Learning: Whatever you're saying, just to try to document that - since that whiteboard/coderpad will be the source of truth for the interviewer.
# Round 5 - XFN Collaboration
Bunch of Tell me about a time kind of questions and deep discussions around my answers.
Interview Questions (4)
Sliding Window Average
Find average of each Sliding window. Given an input array of n elements and a sliding window for size k, find the average of each sliding window.
Example: input = [1,2,3,4,5] k = 3 output = [2.0, 3.0, 4.0]
(1+2+3)/ 3 = 2.0 (2+3+4)/3 = 3.0 (3+4+5)/3 = 4.0
Expectation was to solve it in O(n) time and O(1) space.
Find Local Minimum Element with Duplicates
Variant of peak element problem. Need to find a local minimum element in an array such that smaller or equal is considered for local minima. Handle edge cases involving duplicate values and optimize beyond linear scan.

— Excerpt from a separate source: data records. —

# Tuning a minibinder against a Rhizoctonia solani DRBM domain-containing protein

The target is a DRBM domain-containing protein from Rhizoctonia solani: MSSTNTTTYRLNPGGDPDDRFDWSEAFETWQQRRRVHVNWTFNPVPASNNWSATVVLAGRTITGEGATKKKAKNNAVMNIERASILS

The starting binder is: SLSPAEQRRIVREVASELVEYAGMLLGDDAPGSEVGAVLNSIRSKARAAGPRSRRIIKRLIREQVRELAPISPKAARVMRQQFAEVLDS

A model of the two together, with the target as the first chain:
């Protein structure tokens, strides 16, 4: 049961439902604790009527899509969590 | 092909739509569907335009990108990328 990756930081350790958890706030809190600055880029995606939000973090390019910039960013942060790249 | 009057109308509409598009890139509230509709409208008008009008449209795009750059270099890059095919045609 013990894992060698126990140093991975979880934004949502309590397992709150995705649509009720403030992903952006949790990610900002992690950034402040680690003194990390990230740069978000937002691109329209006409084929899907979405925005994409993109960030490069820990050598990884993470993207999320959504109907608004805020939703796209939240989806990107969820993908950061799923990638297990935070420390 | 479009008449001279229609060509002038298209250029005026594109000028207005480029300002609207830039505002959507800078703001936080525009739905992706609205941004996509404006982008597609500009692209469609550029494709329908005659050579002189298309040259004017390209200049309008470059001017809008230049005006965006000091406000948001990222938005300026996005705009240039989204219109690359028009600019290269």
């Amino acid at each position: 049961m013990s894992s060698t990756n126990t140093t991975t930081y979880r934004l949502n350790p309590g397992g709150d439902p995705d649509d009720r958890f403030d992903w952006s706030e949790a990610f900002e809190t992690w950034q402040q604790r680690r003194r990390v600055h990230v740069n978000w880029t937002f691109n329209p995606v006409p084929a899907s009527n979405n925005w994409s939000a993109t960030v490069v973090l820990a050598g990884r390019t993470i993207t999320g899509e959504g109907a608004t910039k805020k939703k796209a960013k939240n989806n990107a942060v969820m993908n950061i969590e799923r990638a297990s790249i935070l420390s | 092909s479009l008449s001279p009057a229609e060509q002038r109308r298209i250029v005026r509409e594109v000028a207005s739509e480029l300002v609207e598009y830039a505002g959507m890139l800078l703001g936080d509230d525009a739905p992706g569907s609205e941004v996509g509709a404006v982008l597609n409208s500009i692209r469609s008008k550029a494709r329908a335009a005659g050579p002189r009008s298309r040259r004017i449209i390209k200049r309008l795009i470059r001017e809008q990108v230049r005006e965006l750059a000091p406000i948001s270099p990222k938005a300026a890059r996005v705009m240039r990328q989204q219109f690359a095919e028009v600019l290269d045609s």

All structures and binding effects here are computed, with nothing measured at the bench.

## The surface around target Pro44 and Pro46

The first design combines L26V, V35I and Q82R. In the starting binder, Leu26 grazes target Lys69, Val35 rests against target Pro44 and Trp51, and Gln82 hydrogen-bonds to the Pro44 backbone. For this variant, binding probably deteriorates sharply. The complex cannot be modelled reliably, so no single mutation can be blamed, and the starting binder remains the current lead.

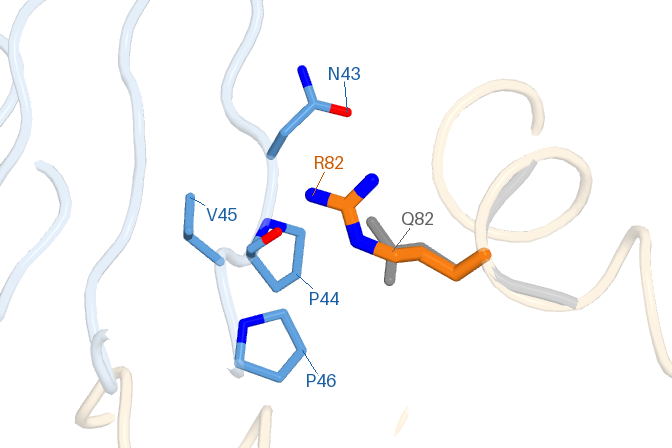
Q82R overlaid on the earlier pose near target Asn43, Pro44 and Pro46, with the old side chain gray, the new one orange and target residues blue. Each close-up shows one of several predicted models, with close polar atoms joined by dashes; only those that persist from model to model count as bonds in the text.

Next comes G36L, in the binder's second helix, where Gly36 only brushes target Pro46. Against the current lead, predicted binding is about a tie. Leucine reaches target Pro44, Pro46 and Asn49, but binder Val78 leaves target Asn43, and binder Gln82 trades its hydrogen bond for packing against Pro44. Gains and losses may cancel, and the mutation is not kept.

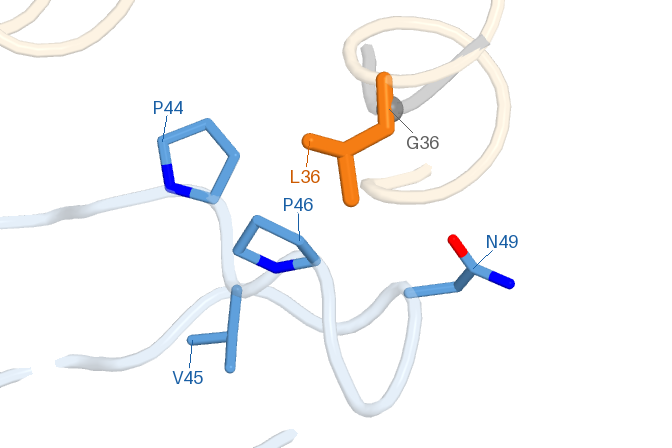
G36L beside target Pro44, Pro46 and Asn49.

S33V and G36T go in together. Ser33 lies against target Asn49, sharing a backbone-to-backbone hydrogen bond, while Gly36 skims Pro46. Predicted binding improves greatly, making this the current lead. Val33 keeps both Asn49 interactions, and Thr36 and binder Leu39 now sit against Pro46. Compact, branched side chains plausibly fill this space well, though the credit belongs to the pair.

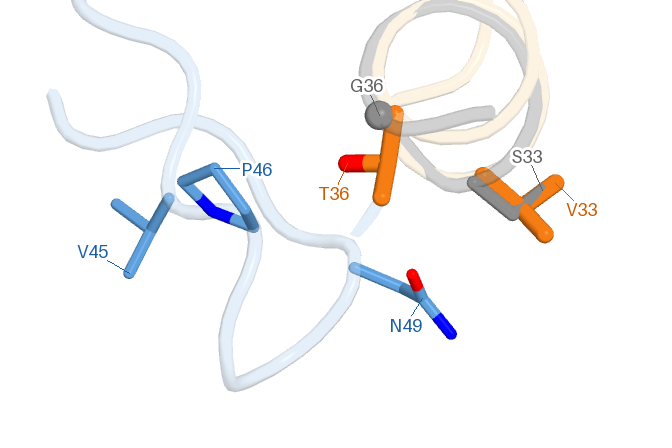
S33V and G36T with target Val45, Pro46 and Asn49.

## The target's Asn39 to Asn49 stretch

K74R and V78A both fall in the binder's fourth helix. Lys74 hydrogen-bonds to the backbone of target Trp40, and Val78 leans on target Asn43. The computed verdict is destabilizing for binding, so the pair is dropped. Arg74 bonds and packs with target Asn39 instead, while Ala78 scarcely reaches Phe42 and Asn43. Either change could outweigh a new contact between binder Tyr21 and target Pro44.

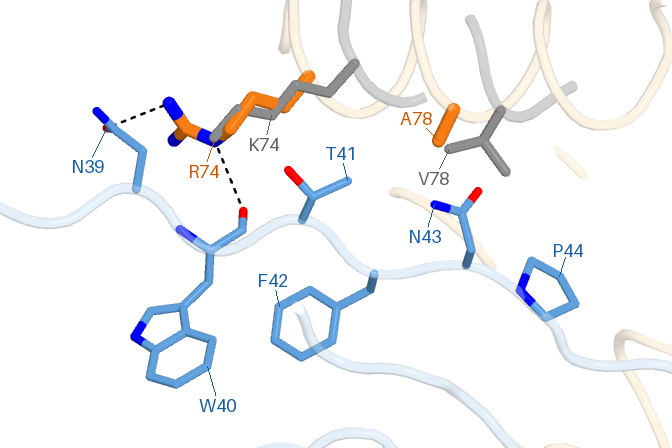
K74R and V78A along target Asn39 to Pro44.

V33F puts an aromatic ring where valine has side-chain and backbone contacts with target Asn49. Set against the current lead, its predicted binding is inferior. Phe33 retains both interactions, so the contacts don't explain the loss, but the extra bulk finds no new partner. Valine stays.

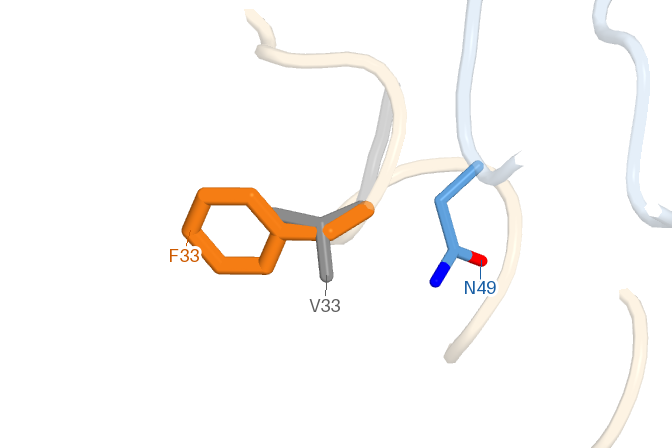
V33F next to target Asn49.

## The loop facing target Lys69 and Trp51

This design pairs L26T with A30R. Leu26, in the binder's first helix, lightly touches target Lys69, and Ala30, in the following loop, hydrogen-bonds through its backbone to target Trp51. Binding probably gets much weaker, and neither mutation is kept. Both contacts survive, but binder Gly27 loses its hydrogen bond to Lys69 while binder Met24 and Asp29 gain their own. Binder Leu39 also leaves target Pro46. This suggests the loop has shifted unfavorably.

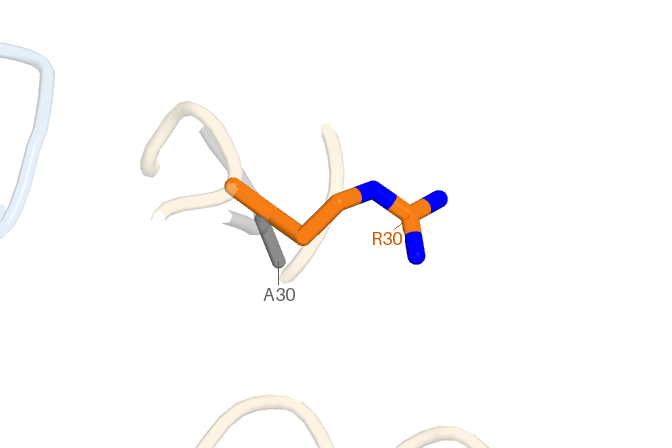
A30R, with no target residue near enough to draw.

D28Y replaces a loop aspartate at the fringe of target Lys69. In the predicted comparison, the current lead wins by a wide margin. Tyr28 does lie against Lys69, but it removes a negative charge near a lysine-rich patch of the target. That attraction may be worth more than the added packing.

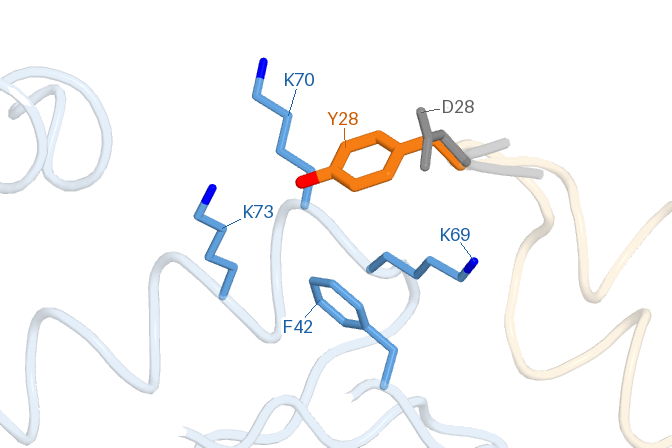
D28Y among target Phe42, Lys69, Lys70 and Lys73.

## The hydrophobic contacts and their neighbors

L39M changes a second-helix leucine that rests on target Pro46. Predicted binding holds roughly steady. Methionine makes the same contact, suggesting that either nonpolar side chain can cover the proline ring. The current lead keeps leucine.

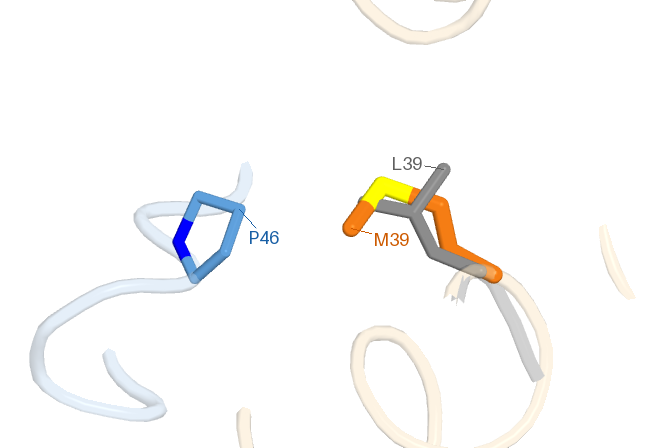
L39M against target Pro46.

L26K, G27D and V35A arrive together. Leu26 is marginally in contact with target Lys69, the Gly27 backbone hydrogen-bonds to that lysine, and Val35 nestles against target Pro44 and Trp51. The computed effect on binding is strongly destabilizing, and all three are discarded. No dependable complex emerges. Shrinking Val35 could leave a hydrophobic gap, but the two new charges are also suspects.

Merge Sorted Arrays to Find Kth Smallest Element
Given M sorted arrays with N total elements. Find the Kth element in the merged sorted array. Multiple follow-ups included optimizing brute-force methods using heaps.
Buildings With Ocean View on Both Sides
Given buildings along a coastline, identify those with ocean views. Extended version asks to determine visibility considering oceans on both left and right sides.